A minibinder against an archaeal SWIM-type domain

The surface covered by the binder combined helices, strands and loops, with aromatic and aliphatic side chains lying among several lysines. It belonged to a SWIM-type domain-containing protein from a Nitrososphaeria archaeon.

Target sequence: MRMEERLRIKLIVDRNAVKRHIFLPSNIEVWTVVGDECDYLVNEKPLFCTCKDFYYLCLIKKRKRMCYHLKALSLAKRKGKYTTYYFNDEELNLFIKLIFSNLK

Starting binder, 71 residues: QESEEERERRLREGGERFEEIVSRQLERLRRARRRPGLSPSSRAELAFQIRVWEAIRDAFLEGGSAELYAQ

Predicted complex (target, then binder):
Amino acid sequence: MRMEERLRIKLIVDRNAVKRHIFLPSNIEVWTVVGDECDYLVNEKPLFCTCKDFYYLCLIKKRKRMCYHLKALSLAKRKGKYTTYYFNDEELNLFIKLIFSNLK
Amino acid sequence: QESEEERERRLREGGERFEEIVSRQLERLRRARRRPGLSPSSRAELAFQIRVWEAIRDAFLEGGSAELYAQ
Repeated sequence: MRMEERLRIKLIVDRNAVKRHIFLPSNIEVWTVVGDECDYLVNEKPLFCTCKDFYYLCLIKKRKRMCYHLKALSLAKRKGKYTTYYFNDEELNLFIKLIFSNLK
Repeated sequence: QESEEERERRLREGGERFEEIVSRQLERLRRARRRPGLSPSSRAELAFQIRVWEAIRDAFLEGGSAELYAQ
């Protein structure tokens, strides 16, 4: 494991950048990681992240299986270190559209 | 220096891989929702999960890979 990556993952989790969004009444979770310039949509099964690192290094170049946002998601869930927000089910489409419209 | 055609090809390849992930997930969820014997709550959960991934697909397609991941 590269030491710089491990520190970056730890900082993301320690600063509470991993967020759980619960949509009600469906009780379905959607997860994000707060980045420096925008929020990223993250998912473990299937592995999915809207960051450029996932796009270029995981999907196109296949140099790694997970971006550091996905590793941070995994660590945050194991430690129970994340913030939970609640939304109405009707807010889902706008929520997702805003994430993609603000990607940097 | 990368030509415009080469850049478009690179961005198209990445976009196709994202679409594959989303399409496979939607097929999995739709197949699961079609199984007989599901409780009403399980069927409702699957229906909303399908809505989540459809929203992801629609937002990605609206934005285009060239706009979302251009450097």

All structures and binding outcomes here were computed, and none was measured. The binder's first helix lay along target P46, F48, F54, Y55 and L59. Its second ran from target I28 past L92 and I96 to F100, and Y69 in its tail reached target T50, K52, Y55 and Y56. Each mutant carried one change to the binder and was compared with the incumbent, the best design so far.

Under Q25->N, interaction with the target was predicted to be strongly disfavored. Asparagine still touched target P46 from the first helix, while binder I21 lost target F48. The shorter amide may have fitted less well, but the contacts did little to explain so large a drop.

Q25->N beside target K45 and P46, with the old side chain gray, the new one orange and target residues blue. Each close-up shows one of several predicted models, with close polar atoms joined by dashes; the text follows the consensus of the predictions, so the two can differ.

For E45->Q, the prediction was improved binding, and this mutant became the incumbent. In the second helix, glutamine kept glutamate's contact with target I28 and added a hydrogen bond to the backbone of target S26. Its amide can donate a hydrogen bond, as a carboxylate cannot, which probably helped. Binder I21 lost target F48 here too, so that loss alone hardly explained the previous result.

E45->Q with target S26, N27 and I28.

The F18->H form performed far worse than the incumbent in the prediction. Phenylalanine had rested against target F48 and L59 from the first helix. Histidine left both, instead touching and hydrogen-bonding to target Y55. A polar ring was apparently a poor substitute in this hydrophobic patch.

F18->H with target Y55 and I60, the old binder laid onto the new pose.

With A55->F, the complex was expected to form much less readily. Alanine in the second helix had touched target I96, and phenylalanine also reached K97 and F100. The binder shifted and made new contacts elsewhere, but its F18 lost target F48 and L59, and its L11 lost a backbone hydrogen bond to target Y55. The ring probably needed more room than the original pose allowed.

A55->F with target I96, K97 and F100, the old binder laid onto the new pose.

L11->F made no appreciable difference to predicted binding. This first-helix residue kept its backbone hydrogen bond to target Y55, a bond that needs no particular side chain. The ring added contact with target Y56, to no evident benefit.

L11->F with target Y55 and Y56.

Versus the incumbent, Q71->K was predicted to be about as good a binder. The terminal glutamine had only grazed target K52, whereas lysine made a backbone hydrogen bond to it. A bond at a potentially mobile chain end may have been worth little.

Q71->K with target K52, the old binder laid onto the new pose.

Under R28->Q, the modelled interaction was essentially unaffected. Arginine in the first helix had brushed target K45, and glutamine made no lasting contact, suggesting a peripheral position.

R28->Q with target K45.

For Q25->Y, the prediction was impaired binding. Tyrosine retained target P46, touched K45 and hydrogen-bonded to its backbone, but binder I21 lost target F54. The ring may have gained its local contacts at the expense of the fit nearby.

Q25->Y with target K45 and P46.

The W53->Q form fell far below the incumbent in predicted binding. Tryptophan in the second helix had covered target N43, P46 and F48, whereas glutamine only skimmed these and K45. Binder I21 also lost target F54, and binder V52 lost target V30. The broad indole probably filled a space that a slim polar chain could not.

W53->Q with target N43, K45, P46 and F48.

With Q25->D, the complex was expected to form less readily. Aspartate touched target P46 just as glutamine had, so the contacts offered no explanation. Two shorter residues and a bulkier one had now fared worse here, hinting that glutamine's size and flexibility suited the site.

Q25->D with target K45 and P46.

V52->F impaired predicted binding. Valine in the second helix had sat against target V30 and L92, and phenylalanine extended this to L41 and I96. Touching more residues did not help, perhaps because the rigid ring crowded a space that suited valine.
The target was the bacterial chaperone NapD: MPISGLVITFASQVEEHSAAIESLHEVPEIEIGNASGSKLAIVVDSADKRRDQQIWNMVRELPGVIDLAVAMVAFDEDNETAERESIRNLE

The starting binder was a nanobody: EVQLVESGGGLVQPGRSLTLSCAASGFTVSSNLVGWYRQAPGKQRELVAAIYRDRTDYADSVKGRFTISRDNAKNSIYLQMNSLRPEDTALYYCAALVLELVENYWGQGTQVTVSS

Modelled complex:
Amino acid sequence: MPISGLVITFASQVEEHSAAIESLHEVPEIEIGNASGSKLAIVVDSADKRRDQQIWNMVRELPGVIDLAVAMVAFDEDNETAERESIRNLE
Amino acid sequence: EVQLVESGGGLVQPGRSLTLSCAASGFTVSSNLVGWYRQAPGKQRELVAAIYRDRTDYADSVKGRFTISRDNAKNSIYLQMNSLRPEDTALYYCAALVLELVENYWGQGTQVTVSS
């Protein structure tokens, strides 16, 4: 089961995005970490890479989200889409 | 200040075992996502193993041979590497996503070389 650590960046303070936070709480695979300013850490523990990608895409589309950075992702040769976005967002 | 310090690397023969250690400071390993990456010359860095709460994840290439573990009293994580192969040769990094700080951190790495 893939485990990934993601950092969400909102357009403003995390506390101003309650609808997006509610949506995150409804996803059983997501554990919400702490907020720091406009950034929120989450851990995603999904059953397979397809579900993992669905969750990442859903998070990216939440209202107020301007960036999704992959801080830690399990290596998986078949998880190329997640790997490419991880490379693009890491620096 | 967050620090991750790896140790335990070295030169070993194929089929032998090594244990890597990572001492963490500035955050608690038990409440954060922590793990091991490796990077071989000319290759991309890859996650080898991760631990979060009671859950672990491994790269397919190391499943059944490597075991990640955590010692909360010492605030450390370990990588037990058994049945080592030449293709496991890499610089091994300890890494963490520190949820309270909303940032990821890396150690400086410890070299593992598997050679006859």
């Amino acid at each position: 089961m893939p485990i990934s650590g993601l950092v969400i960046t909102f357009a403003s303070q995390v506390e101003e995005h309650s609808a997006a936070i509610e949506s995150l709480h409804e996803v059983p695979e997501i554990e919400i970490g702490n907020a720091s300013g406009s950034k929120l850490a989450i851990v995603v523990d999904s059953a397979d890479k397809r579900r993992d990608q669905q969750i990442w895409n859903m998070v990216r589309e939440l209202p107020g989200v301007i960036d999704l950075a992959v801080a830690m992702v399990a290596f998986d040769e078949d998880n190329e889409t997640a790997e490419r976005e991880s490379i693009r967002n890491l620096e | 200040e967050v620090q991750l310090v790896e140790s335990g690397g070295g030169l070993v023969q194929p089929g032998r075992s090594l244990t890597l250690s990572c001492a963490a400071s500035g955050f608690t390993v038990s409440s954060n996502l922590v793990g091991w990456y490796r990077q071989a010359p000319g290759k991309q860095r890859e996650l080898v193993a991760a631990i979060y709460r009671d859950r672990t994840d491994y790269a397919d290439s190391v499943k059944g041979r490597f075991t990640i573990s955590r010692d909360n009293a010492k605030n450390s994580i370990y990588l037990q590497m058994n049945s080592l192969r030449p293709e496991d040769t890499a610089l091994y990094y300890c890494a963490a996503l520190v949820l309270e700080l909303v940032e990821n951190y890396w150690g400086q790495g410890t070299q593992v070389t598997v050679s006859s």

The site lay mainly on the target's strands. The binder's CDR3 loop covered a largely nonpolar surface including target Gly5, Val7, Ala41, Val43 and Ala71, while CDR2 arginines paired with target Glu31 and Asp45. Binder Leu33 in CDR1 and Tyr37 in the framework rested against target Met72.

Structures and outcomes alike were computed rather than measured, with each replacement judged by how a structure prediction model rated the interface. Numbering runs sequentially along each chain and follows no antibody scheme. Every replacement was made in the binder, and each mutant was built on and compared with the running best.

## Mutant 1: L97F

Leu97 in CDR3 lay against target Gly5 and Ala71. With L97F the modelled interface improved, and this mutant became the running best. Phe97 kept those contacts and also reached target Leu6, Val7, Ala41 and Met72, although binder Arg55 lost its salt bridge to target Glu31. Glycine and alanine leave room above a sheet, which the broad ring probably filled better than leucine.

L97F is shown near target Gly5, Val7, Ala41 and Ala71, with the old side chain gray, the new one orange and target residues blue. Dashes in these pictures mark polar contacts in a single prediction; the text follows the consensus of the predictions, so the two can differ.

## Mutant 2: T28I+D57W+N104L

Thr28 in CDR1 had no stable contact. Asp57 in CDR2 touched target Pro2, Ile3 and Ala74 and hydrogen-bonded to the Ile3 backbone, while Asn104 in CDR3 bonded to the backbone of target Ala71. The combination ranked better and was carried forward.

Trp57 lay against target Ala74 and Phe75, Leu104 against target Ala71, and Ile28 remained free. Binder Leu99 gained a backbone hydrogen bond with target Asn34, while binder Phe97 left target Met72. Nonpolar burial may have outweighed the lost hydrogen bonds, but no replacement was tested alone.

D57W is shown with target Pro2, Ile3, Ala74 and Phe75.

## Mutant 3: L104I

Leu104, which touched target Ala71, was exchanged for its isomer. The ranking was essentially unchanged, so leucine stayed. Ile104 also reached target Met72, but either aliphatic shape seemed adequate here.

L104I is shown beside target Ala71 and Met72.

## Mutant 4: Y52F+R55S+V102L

• Work instruction
In your answer, include only the lines above starting at the line that holds "W53->Q with target N43, K45, P46 and F48." and ending at the line that holds "Q25->D with target K45 and P46.", copied exactly.

• Result of the task
W53->Q with target N43, K45, P46 and F48.

With Q25->D, the complex was expected to form less readily. Aspartate touched target P46 just as glutamine had, so the contacts offered no explanation. Two shorter residues and a bulkier one had now fared worse here, hinting that glutamine's size and flexibility suited the site.

Q25->D with target K45 and P46.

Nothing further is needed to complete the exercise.